Purpose of review: Acute renal failure is a serious condition that affects as many as 20% of ICU patients. The most common causes of acute renal failure in the ICU patient are severe sepsis and septic shock. The mortality of acute renal failure in septic critically ill patients remains high despite our increasing ability to support vital organs. This is partly the result of our poor understanding of the pathogenesis of sepsis-induced renal dysfunction. Accordingly, a review of our current understanding of the pathogenesis of septic acute renal failure is timely and relevant.

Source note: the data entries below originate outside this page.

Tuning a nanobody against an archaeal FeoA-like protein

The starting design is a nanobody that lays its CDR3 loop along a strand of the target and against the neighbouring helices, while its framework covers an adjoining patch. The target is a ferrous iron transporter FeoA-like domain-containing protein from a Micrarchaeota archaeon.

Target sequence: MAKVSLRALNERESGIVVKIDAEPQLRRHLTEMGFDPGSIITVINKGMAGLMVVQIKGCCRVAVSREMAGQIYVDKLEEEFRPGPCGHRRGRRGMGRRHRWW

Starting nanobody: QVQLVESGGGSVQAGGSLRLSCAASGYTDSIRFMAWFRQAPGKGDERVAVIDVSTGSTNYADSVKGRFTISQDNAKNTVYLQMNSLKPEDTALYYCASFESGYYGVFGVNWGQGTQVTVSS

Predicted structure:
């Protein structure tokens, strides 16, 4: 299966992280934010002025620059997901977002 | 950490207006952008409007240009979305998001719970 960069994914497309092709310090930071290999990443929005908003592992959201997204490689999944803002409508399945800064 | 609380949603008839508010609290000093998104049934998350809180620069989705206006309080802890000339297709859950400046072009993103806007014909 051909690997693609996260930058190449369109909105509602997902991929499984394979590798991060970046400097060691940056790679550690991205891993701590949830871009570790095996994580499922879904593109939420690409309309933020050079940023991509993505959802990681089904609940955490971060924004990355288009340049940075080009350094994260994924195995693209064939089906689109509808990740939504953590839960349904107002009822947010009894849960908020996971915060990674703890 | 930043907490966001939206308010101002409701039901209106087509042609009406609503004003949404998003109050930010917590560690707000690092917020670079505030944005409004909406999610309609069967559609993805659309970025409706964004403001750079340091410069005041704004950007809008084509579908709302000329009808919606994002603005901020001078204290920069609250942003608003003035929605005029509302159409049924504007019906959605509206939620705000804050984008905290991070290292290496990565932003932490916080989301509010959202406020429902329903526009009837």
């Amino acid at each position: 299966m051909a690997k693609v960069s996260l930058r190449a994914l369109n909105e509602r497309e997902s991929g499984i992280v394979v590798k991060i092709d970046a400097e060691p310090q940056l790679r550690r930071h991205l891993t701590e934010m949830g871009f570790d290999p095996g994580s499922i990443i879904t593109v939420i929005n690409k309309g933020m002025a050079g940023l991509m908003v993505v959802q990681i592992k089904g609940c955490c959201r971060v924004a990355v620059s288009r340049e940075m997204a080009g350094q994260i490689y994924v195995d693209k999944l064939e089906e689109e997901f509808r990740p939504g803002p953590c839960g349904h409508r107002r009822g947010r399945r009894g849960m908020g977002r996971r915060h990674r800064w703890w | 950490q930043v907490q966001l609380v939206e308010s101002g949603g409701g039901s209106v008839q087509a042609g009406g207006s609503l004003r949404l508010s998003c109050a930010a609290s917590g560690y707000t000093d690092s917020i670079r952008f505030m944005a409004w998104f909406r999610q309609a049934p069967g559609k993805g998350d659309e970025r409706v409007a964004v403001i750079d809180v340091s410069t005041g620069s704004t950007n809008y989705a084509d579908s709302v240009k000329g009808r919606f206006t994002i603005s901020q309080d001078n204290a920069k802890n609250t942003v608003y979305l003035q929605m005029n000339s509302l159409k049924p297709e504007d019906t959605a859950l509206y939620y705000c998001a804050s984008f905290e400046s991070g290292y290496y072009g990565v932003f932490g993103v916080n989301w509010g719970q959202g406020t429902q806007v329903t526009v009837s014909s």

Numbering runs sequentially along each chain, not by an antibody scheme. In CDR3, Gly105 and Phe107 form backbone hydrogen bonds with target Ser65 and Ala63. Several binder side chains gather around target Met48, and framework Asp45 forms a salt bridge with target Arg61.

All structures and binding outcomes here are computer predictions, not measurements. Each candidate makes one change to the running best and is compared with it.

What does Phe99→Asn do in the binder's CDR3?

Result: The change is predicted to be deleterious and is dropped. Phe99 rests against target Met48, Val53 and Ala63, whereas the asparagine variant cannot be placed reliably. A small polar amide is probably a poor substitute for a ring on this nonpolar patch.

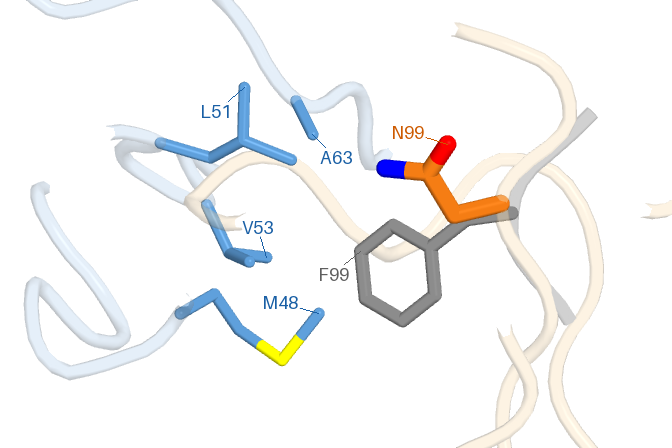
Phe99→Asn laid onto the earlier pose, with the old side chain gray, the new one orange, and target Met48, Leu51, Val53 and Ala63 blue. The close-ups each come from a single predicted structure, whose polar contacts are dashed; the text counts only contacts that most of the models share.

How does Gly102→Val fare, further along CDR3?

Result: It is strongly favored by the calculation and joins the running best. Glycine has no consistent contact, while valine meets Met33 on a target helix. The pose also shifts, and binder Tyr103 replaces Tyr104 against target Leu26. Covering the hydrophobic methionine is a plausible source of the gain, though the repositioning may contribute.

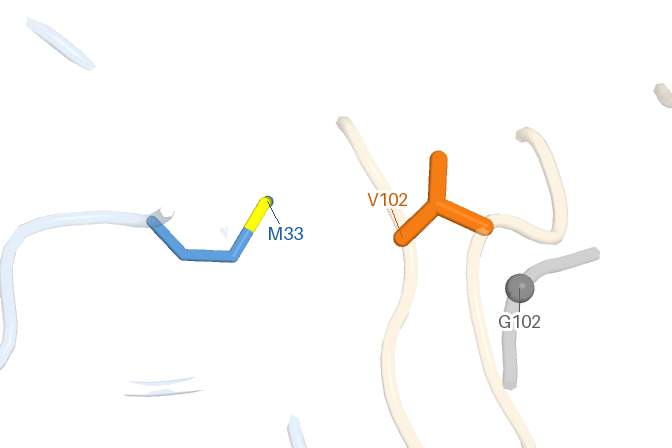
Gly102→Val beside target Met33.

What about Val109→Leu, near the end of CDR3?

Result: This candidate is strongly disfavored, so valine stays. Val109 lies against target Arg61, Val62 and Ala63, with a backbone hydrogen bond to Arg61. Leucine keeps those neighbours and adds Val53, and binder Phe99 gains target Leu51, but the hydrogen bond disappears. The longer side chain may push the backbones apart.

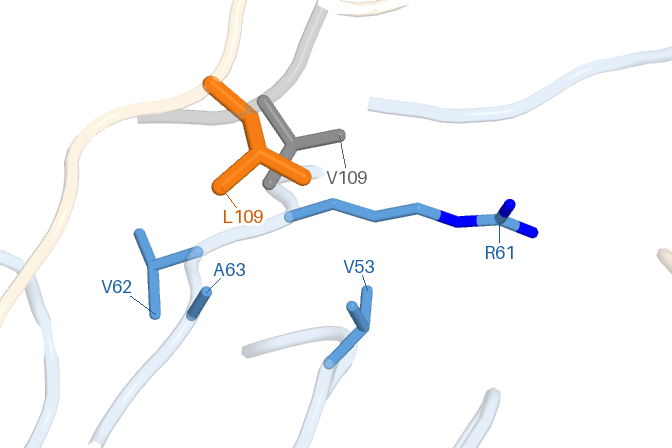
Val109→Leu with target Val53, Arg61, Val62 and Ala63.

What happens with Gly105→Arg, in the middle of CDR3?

Recent findings: Throughout the past half century, acute renal failure of acute illness has essentially been considered a hemodynamic disease caused by kidney ischemia, a view derived by findings in animal models. Unfortunately most such models are greatly deficient in that they do not reproduce the high cardiac output, low systemic vascular resistance state typically seen during human sepsis. Furthermore, most models inducing so-called acute tubular necrosis are based on ischemia-reperfusion (renal artery clamping), an event with little relevance to human sepsis. Recent research highlights a new possible and emerging concept for the pathogenesis of septic acute renal failure: acute apoptosis. This concepts fits well with the typical paucity of histologic changes seen in so-called acute tubular necrosis and with growing evidence of a role for apoptosis in organ injury during sepsis and inflammation in general. Furthermore, the authors present evidence that some potential treatments recently shown to affect the mortality of critically ill patients, (activated protein C, intensive insulin treatment, and low-volume mechanical ventilation) might have antiapoptotic activity.
Summary: This review suggests that, on the evidence available, septic acute renal failure is more likely to be an immune or toxic state rather than simply a hemodynamic condition. The authors speculate that future insights into its pathogenesis might lead to a paradigm shift away from the concept of acute tubular necrosis, which has never been convincingly shown in sepsis, to that of acute tubular apoptosis.